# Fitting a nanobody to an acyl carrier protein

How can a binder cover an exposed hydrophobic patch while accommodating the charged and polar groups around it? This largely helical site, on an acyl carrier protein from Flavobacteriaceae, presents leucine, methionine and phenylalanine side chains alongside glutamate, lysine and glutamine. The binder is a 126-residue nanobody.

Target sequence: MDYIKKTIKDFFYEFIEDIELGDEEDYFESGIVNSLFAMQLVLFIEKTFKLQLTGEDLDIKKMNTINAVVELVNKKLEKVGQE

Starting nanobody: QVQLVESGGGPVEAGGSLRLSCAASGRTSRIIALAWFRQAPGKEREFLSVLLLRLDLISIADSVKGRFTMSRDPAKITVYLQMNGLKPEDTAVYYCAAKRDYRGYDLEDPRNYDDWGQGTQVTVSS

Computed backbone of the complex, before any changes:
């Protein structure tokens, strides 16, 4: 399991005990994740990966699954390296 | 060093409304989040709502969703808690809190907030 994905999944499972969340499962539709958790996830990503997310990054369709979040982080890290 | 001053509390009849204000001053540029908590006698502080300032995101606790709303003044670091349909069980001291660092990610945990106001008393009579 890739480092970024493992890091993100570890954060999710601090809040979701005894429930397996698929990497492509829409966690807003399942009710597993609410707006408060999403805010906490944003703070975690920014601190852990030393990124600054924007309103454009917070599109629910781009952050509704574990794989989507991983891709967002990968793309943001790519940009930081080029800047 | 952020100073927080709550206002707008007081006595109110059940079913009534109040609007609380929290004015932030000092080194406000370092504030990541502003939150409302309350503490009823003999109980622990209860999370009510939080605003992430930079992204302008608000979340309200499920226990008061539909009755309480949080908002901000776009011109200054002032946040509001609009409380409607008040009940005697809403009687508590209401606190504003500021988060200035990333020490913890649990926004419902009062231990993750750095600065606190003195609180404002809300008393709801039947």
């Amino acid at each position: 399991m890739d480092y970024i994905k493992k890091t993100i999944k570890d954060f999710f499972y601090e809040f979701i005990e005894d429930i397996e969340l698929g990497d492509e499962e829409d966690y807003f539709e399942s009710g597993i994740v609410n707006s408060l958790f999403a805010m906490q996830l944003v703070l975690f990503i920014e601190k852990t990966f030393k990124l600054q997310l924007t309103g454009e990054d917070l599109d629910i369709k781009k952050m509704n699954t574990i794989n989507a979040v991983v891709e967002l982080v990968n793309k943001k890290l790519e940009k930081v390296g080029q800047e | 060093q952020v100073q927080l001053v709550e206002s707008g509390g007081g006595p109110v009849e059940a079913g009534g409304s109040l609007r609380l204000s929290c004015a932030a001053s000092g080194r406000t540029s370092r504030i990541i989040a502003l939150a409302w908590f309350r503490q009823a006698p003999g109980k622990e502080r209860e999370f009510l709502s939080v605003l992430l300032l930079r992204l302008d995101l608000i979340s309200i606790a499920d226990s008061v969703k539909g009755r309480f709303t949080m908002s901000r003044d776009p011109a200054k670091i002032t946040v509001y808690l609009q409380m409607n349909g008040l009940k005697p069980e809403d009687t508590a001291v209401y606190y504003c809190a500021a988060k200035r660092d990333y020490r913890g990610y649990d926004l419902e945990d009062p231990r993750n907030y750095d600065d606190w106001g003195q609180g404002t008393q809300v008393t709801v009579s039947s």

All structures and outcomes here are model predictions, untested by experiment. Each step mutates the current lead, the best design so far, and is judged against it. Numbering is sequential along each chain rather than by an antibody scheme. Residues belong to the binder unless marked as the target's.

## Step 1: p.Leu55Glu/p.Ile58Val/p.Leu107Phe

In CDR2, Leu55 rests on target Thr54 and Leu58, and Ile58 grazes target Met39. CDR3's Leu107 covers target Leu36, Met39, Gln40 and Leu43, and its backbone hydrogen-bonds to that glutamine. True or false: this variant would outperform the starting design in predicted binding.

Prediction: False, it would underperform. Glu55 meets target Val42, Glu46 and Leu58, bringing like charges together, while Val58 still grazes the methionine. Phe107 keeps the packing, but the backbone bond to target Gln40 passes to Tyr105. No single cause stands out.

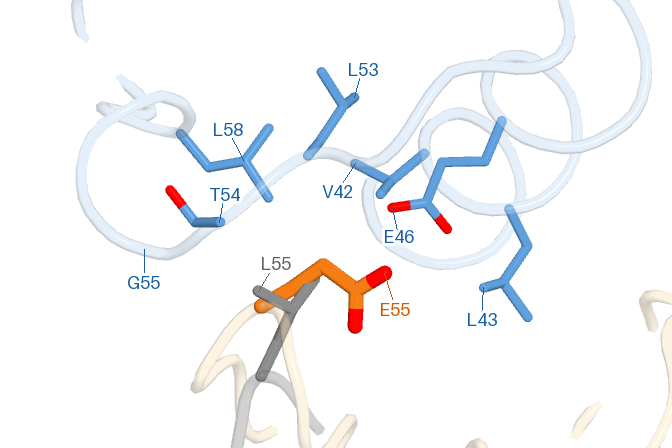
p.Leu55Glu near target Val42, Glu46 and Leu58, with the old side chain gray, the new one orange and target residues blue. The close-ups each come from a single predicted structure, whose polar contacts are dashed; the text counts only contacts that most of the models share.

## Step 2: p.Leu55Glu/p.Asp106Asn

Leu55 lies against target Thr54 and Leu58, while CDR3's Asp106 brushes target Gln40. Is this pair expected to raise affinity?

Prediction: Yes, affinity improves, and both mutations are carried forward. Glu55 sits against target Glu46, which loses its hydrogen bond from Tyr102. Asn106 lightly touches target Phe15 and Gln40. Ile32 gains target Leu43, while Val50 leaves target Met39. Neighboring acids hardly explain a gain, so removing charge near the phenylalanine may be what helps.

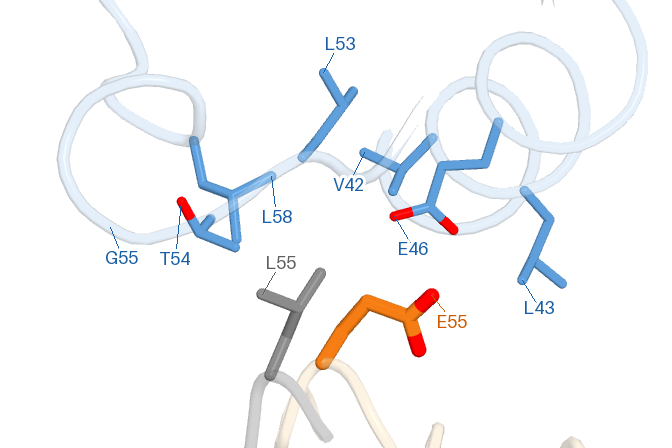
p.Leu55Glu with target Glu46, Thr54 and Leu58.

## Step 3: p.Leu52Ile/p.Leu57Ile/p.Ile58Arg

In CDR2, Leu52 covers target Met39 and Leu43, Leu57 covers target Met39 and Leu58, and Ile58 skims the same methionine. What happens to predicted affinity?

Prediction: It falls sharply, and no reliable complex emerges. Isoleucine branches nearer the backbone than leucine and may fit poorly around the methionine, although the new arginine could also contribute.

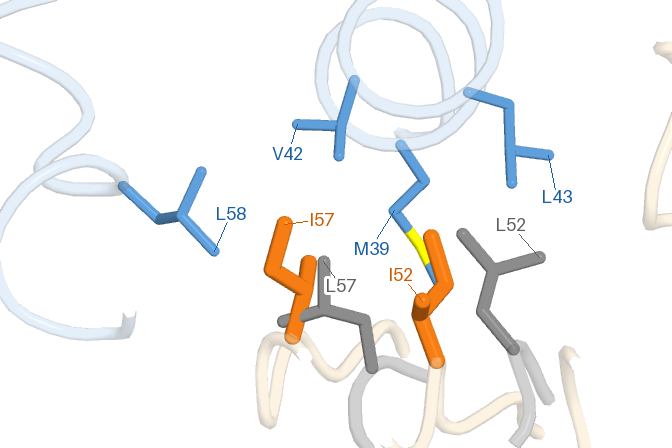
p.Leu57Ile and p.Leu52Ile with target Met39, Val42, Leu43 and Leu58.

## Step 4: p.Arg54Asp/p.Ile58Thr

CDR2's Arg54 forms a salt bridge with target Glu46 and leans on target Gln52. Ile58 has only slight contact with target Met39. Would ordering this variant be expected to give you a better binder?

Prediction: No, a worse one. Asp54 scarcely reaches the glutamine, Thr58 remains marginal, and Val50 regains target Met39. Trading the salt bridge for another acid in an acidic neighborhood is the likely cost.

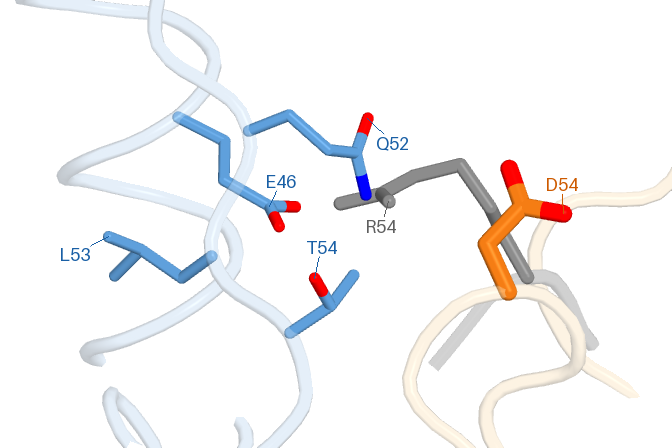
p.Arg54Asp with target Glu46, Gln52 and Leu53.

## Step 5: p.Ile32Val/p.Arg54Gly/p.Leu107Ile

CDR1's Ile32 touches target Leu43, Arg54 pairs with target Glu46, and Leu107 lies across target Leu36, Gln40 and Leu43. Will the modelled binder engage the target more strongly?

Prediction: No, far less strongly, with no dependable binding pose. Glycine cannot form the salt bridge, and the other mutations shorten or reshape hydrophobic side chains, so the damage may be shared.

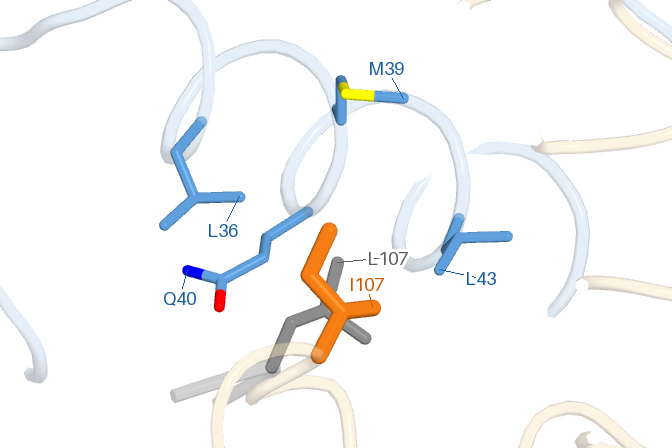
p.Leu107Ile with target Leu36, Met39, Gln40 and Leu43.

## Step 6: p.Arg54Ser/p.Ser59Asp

============

▶ [The problem]: Because only one stretch of the records is wanted, please output the lines from the one holding "In CDR2, Leu52" through the one holding "CDR1's Ile32 touches" exactly, both included, and leave every picture out.

▶ [Task solution]:
In CDR2, Leu52 covers target Met39 and Leu43, Leu57 covers target Met39 and Leu58, and Ile58 skims the same methionine. What happens to predicted affinity?

Prediction: It falls sharply, and no reliable complex emerges. Isoleucine branches nearer the backbone than leucine and may fit poorly around the methionine, although the new arginine could also contribute.

p.Leu57Ile and p.Leu52Ile with target Met39, Val42, Leu43 and Leu58.

## Step 4: p.Arg54Asp/p.Ile58Thr

CDR2's Arg54 forms a salt bridge with target Glu46 and leans on target Gln52. Ile58 has only slight contact with target Met39. Would ordering this variant be expected to give you a better binder?

Prediction: No, a worse one. Asp54 scarcely reaches the glutamine, Thr58 remains marginal, and Val50 regains target Met39. Trading the salt bridge for another acid in an acidic neighborhood is the likely cost.

p.Arg54Asp with target Glu46, Gln52 and Leu53.

## Step 5: p.Ile32Val/p.Arg54Gly/p.Leu107Ile

CDR1's Ile32 touches target Leu43, Arg54 pairs with target Glu46, and Leu107 lies across target Leu36, Gln40 and Leu43. Will the modelled binder engage the target more strongly?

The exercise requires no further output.